A short, stout man with a ruddy face and tufts of wiry hair sprouting from his potato-like scalp flicked on the lights and temporarily blinded them.

“This is Doctor Ingles,” Cookie said, introducing them. “This is Dan… uh…”

“Sutherland,” Dan supplied, easing Cookie’s embarrassment at his momentary blank. He accepted the surgeon’s offered hand and shook hard, noticing how limp and sweaty the man’s fingers were. It felt as if he were shaking cold, long-dead fish and wondered whether he’d trust someone with such stubby fingers to operate on his spine.

Cookie turned on the electric shades to make the windows opaque, closed the door, and engaged the lock. It clanked with finality, sending a shudder of diluted panic to Dan’s stomach.

Doctor Ingles smiled vivaciously and said, “So you’ve been chipped?”

Dan nodded.

“And you want someone to gouge it out?”

“Yes.” Dan cringed at his choice of words.

“It’ll cost five thousand.” The doctor eyed his potential patient with a degree of curiosity. “North American Credits.”

Dan cocked an eyebrow. “What’s that? About seven thousand Pacific Dollars?”

Cookie’s analytical mind performed a more accurate calculation. “No, more like thirteen thousand at the current exchange rate.”

If the fee surprised Dan, he didn’t show it. “I’ll also need a chip selector-”

“I know.” The doctor smiled. “They come free with the procedure.”

“And three new chips,” Dan finished. “All with authority to carry weapons internationally.”

Doctor Ingles frowned and raised a thumb to stroke his lips. “That’ll cost extra.” He pondered some more. “Say… double. Call it ten thousand Credits even.”

Cookie piped in, helpfully whispering in Dan’s ear, “That’s twenty-six thousand Dollars.”

“I knew that,” Dan snapped, irritably brushed him aside. “Done.”

“Great.” The doctor opened a drawer from a cabinet at the side of the room, extracted two surgical gloves, and started tying a mask across his face. “Strip to the waist and jump on the table.” He was already dragging a tray of medical instruments across the floor and reaching for the floodlight controls. He pressed a button and a shower of brilliant, white, surgical-grade light blasted the table. It outshone the overhead lights a hundred to one and Dan could only guess how hot it was going to be under the dazzling blanket.

He handed his coat to Cookie and his shirt to Samantha before peeling off his grey skivvy and handing it to her too.

“Ah, you might want to take that off.” Doctor Ingles pointed at the silver chain dangling around Dan’s neck.

He reluctantly unclasped the chain and piled it upon Samantha’s waiting palm.
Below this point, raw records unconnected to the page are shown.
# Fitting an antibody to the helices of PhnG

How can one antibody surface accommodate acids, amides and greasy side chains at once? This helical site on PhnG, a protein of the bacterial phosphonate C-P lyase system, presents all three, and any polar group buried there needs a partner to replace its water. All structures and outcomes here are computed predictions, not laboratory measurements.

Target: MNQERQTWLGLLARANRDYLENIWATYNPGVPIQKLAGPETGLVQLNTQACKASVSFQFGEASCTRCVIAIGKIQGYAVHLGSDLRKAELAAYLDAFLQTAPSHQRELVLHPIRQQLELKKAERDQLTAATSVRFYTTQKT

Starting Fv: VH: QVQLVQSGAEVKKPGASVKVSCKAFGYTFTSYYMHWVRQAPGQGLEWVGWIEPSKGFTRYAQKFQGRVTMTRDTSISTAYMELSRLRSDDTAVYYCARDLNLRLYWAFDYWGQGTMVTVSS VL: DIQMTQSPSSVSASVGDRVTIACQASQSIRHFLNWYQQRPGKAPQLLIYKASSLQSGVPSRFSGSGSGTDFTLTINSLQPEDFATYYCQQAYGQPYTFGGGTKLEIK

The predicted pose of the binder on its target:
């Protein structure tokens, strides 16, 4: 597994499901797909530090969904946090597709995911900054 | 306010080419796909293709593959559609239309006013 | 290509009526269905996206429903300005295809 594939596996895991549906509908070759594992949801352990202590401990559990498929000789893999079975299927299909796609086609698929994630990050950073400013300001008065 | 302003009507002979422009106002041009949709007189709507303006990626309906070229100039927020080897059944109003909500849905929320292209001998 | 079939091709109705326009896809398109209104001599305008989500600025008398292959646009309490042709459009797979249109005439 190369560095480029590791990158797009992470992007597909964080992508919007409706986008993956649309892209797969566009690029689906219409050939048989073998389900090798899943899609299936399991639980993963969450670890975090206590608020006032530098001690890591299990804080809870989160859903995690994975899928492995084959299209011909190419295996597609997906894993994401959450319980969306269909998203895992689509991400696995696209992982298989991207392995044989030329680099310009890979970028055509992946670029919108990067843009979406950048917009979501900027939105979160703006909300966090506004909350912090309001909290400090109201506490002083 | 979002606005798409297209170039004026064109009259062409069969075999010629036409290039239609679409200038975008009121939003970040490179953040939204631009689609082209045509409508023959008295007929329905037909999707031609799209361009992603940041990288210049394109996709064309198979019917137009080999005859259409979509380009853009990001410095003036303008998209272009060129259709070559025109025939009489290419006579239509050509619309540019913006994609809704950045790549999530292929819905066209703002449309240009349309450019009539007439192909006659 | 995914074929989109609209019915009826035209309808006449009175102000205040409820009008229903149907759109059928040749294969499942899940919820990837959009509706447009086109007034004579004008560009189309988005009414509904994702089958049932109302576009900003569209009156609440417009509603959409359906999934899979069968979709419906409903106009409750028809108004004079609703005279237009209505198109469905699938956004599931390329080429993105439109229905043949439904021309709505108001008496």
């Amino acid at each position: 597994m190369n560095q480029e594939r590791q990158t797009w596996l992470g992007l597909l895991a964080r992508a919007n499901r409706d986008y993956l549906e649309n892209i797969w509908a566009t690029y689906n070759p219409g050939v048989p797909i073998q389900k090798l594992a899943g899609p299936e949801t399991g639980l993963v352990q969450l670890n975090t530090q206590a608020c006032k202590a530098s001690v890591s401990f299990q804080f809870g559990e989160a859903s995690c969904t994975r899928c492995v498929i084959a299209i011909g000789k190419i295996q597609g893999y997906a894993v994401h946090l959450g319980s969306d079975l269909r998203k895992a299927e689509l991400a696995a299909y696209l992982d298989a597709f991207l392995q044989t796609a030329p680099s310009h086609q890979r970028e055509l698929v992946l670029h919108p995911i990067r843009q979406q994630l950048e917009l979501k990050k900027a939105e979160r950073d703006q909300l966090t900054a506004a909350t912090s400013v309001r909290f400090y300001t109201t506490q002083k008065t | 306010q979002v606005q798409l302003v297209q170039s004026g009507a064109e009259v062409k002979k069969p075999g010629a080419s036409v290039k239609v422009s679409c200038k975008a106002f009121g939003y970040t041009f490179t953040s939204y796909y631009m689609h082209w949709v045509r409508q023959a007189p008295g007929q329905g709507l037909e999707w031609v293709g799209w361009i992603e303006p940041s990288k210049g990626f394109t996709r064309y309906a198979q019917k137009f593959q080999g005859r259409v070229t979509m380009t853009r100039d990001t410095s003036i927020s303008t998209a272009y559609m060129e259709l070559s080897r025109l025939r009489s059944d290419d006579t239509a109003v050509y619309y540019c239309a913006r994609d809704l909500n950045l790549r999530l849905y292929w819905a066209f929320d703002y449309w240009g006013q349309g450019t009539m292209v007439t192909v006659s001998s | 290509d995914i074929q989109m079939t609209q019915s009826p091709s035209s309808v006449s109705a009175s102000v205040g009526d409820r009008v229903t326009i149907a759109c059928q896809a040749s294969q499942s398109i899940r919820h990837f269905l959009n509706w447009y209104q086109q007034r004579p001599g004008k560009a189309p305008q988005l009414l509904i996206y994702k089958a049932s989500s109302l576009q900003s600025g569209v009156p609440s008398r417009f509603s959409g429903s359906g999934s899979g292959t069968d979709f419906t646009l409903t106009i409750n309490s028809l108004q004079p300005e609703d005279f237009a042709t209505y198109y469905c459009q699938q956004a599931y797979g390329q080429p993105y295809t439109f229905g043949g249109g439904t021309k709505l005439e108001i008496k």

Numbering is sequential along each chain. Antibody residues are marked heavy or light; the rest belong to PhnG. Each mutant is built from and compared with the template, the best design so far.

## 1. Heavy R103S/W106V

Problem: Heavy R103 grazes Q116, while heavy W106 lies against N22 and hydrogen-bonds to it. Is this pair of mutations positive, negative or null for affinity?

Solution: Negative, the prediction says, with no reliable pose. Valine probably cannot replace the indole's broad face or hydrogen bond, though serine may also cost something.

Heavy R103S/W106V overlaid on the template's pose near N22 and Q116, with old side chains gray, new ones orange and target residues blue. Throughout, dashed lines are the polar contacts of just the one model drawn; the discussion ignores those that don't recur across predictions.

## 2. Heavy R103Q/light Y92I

It’d been a gift from Katherine and he couldn’t remember taking it off since her death. “Is this going to hurt?”

Doctor Ingles smiled gleefully. “Oh yes, very much.”

“He’s joking.” Samantha giggled. “I didn’t feel a thing.”

“But I used anaesthetic on you,” Ingles said. “And the administrator confiscated it. She locked it in a safe downstairs and I can’t get any unless you schedule an appointment through reception. I think she became suspicious about my side business when I began rescheduling legitimate appointments, not to mention I was using anaesthetic faster than she could replenish it.”